He takes as an example a 0.010" (0.25mm) shaving. I wasn't clear whether that measurement should be CD, or a line projected from C at 90 degrees to the plane-iron up to the sole. A shaving comes in horizontally, but travels up the iron(*), curls, maybe lifts ahead of the cutting edge ... it's all a bit vague as a model.

He says "The following sketchup models are based on the camber needed to take a 0.01" thick shaving - 0.041" on a 2" blade used bevel up in a low angle (12 degree bedding angle) plane."

I assume the 41 thou refers to the 'depth' of the camber CF ...

but assuming CD = 10 thou and theta=12 degrees ... I get CF = 48 thou ...

or using the other concept of shaving thickness ... 47 thou.

I might try to find the previous discussions Derek said has taken place on a UK forum.

Cheers,
Paul

(*) Oooga. Oooga. Sloppy thinking.
In a bevel-down plane the shaving travels up the inclined plane in the model.
In a bevel-up plane the shaving travels up the bevel (so a significantly greater angle than theta).

You diagrams are spot on.


if you put
equation10thou.gif
0.01=sin(pi/15)*(x-((x^2)-(2/2)^2)^(1/2)

into wolframalpha you get 10.4196 inches radius for x

and 0.0480975 inches for the camber.

near enough to the same as Brent Beach calculator

when he is talking about shaving thickness in practice I think he is taking into account that some proportion of the cutting edge is above the sole?

either that or its a typo since he has it as 48tho in his table:
"Typical cambers - for various bench planes."

Could you move point 'c' to the left and right of the centre line?

Originally Posted by Clinton1

Could you move point 'c' to the left and right of the centre line?

With my sharpening ... sure! Might get three 'C's ...

But seriously sure ... Derek and others get to their camber on diamond stones (or whatever) by making more strokes on the outer areas than the inner area ... symmetrically ... so logically you could also do otherwise.

Paul

I think I can tie where Josh got us to to my post regarding triangles and rectangles being mushed around.

-bevup2.JPG

Imagine in the upper block there are two diagrams superimposed. One a rectangular prism (P), and the other a rectangular prism with part of the front face swiped off it vertically (PC).

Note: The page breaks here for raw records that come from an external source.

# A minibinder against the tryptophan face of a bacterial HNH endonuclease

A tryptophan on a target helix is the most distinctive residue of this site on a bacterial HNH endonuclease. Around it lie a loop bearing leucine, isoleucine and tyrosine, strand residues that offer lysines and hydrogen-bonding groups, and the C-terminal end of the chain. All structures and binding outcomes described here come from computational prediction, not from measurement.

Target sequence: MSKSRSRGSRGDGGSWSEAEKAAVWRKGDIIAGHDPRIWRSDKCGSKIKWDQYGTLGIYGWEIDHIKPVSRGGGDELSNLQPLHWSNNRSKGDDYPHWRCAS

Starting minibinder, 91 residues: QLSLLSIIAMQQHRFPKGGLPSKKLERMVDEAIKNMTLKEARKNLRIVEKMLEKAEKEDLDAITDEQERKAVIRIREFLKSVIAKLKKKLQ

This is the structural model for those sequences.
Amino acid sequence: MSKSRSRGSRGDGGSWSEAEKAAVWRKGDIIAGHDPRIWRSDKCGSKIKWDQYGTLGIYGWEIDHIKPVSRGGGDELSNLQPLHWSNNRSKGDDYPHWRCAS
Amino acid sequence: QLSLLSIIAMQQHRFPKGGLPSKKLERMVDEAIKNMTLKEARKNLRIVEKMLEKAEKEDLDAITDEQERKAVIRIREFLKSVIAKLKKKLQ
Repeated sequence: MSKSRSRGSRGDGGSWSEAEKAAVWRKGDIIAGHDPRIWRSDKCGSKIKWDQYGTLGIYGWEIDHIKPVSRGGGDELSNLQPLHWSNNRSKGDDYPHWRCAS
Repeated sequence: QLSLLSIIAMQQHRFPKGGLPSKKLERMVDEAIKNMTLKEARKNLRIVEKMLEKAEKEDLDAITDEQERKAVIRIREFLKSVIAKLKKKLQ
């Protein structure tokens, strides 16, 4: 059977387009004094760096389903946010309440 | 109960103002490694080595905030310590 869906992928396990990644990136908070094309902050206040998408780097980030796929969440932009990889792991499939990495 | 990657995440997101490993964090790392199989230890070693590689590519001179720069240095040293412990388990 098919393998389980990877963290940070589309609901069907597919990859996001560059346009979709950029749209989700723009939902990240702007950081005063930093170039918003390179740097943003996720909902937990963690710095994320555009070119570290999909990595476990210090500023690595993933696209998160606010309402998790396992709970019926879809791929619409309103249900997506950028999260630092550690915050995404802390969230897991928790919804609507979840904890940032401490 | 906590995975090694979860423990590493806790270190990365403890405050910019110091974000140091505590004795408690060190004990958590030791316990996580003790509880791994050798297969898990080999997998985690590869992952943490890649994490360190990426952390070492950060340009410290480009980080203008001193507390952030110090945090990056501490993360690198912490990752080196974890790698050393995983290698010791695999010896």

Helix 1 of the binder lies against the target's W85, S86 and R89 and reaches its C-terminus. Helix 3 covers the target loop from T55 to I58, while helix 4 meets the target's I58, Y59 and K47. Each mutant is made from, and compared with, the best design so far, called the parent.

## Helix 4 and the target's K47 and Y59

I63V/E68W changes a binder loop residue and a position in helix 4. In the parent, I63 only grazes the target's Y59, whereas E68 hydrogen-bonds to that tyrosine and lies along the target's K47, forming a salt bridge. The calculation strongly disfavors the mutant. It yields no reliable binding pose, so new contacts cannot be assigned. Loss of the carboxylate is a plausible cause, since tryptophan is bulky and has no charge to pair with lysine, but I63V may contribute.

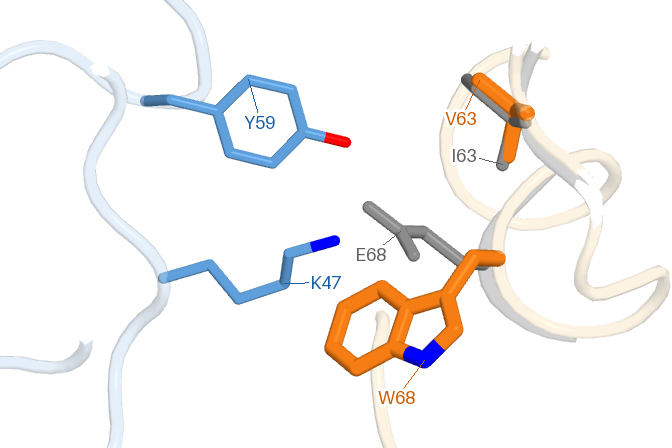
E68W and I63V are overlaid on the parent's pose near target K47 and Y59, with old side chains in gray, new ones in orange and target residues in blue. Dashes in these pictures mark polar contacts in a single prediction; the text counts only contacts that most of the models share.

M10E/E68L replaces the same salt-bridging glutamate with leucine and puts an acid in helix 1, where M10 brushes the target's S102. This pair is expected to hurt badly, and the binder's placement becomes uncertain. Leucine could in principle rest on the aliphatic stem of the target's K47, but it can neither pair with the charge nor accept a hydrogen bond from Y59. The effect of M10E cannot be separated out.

As I said regarding the two-dimensional analogy, if P were transformed back at an angle (phi), maintaining the same height, the volume is left unchanged. You can easily verify that if you cut off the new triangular-prism-shaped section that appears at the back and glue it onto the now-sloped front you get back the original prism P.

And the same applies to the (vertically) cambered prism PC.

So consequently, for any given Depth of Camber d, the volume removed to put that depth of camber on any angle of bevel phi is always the same.

But - and this is where it ties back to Josh - for different bed angles theta, you will need a different depth of camber if you want to maintain the same width of shaving.
Alternatively you can put on the same depth of camber at a steeper bed angle and accept a narrower shaving.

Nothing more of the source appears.